Dataset excerpts

+++++

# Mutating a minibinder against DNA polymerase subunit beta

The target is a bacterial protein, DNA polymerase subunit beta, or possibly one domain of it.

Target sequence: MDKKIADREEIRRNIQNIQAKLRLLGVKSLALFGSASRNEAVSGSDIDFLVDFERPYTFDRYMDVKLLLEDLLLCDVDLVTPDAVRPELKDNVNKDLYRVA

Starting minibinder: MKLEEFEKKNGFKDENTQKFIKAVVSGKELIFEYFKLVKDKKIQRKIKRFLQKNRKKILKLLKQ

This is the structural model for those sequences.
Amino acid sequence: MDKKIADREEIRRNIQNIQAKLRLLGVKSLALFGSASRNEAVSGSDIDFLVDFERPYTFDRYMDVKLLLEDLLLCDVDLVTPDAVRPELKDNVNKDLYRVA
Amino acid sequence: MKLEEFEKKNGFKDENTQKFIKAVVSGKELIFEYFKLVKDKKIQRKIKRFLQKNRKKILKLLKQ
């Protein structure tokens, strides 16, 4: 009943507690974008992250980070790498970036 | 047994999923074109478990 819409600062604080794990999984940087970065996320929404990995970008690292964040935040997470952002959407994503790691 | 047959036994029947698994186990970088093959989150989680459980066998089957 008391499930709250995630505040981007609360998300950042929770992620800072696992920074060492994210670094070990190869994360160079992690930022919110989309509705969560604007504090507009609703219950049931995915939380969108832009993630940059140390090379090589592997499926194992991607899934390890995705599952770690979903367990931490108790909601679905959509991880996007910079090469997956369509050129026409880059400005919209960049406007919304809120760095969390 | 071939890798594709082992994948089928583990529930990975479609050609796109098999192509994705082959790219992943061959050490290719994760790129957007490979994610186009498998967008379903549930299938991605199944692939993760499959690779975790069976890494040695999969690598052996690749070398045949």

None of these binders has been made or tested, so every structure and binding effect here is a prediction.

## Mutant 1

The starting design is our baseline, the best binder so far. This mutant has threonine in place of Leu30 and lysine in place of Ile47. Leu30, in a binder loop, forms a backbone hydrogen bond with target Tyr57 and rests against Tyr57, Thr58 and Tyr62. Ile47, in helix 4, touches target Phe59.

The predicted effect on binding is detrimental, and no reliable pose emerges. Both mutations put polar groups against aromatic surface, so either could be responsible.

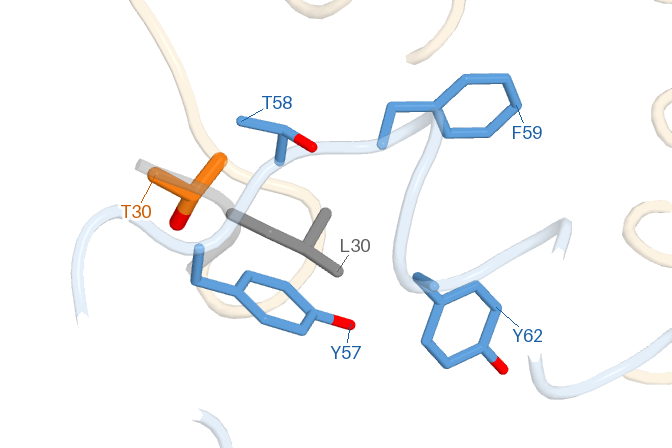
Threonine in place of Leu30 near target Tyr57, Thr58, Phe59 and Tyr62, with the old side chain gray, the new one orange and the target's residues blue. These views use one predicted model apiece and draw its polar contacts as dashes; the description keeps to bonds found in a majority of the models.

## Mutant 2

+++++

Using the records above, report each line with the string "polar".

The predicted effect on binding is detrimental, and no reliable pose emerges. Both mutations put polar groups against aromatic surface, so either could be responsible.
Threonine in place of Leu30 near target Tyr57, Thr58, Phe59 and Tyr62, with the old side chain gray, the new one orange and the target's residues blue. These views use one predicted model apiece and draw its polar contacts as dashes; the description keeps to bonds found in a majority of the models.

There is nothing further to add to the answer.